I'm not a straight-edger per se, but I don't drink or smoke or do drugs. I do drink on occasion, but I don't make a big deal out of drinking/not drinking. Normally I just say "no thanks." Although I do think it's funny when people I don't normally socialize with look at me funny or insist when I turn down a drink. How do they know I'm not a recovering alcoholic and I'm trying to stay sober?
I had a friend in HS that used to call me a straight edger back in the late 80s early 90s, so I guess I was kinda like that back then. Even through college I never touched a drink or any kind of drugs (despite going to a fine arts college in Manhattan!). At that time it was mostly out of guilt since I would not feel right partying on my Mother's dime, especially since we were barely scraping by and sending me to NY was a big sacrifice to the family.
But once I got out of college and got a job, I drank like a fish for a good while. But that was the atmosphere at the place I worked at. Everyone there worked hard and partied 3 times as hard.
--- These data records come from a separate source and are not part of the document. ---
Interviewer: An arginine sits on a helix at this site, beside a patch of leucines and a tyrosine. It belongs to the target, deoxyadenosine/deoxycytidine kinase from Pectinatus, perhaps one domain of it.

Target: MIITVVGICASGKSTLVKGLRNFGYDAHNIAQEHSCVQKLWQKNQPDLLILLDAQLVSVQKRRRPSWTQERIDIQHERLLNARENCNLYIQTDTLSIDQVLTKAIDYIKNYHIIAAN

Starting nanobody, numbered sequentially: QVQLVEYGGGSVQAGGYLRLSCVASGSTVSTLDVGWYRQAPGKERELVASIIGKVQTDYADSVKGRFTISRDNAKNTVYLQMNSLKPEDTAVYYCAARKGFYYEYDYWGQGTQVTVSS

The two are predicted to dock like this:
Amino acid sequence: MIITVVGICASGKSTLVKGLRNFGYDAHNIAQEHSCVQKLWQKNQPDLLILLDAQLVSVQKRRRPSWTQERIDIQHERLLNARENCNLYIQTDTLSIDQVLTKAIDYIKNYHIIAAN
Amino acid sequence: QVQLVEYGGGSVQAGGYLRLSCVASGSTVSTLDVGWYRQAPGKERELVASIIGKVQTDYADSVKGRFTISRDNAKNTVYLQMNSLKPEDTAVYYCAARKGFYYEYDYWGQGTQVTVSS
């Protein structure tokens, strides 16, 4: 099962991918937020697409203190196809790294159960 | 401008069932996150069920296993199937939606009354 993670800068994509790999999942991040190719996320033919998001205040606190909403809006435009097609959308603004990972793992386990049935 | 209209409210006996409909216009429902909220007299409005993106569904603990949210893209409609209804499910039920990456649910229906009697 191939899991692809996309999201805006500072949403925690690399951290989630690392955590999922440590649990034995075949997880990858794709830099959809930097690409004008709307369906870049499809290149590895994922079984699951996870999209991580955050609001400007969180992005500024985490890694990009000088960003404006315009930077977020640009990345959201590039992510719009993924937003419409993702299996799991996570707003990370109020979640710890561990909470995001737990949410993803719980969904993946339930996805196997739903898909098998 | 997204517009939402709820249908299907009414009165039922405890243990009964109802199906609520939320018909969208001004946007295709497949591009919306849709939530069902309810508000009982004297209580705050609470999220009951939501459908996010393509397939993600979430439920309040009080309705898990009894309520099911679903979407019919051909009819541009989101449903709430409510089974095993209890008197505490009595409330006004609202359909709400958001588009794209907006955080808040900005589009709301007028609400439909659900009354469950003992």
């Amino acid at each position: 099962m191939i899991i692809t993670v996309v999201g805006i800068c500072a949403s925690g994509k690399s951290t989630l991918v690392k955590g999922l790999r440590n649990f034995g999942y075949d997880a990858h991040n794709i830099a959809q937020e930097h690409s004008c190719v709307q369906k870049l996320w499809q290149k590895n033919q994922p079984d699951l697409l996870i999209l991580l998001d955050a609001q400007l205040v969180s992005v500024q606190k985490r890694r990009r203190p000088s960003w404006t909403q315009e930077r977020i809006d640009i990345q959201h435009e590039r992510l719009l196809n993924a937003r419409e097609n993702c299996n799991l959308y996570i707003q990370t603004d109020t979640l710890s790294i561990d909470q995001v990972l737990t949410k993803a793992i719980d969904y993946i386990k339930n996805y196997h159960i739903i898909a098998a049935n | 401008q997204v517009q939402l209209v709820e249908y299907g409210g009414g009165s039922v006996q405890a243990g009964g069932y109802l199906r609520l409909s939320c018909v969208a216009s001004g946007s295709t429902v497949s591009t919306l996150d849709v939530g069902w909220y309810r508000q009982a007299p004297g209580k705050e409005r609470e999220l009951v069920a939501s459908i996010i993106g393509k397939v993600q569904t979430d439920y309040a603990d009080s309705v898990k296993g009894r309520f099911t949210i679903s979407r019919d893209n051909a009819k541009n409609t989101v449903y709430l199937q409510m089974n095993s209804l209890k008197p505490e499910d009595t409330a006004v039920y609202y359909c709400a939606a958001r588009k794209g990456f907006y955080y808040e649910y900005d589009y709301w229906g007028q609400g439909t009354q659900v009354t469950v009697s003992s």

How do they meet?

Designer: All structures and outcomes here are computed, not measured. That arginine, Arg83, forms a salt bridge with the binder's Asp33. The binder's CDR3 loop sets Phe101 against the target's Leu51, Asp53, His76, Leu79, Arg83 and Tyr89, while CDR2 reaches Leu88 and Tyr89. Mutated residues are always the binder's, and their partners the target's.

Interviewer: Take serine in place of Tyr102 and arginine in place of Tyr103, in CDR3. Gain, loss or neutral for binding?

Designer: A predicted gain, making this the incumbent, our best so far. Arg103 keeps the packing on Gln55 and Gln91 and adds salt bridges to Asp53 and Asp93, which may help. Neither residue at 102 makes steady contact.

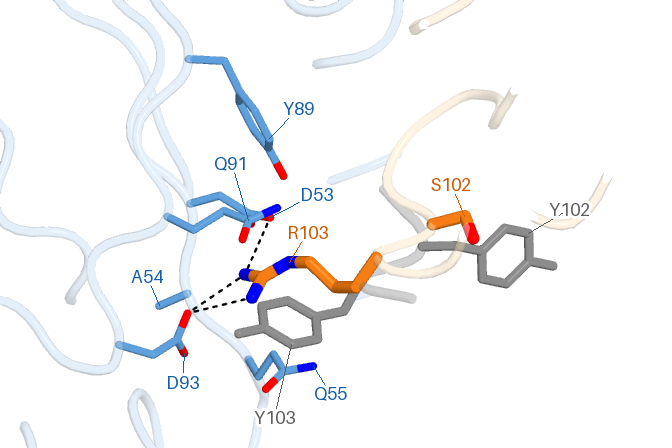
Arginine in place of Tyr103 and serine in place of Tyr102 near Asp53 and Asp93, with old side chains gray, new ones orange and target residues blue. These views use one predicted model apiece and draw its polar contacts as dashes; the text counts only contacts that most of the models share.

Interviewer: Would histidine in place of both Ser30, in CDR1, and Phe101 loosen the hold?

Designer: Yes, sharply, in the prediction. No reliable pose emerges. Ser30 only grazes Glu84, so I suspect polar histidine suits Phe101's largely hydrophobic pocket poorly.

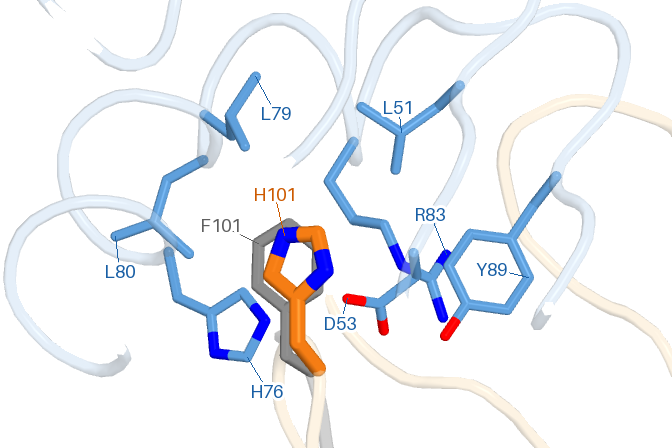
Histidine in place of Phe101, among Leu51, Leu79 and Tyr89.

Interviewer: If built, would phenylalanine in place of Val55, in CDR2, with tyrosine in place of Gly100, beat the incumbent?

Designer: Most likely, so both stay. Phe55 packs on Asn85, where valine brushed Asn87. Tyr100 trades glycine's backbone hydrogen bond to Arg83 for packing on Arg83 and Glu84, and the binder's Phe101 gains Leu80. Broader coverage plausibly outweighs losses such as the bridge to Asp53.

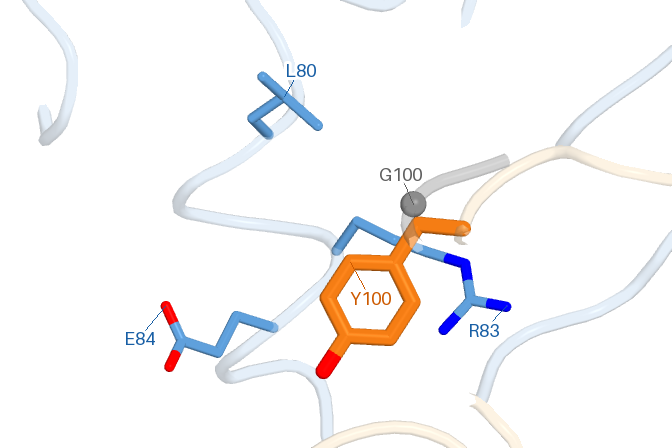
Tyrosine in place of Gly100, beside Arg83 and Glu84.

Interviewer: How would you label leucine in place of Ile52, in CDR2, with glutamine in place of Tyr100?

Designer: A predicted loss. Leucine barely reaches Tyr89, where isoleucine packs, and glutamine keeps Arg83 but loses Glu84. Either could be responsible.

Plus there were always events with open bars, so I would totally get hammered. I would end up falling asleep during the second leg of the party in the restaurant. (Is that passing out? I wouldn't consider it "passing out" since I chose to go to sleep. I consider passing out involuntarily falling asleep.) I would remember getting home, but wouldn't remember taking my contacts off and getting dressed for bed. I even remember going to a job interview way totally hung over after a long night of drinking. The great thing about living in NY is that you didn't need to drive anywhere, so I didn't feel nervous about drinking too much and getting home in one piece.
After I left that job, I never really drank again. It wasn't or isn't a moral decision or anything. I just never really liked it (because of the taste of alcohol) and I don't miss being drunk. The last time I got really drunk was for my bachelor party and I was puking the whole night afterwards. Now I just have an occasional drink now and again, but not enough to get wasted. I feel extra nervous about not being able to drive, so I tend to overcompensate.
, though my wife says she kinda misses how I used to be when I was drunk, cos she says I get very lovey when I'm inebriated!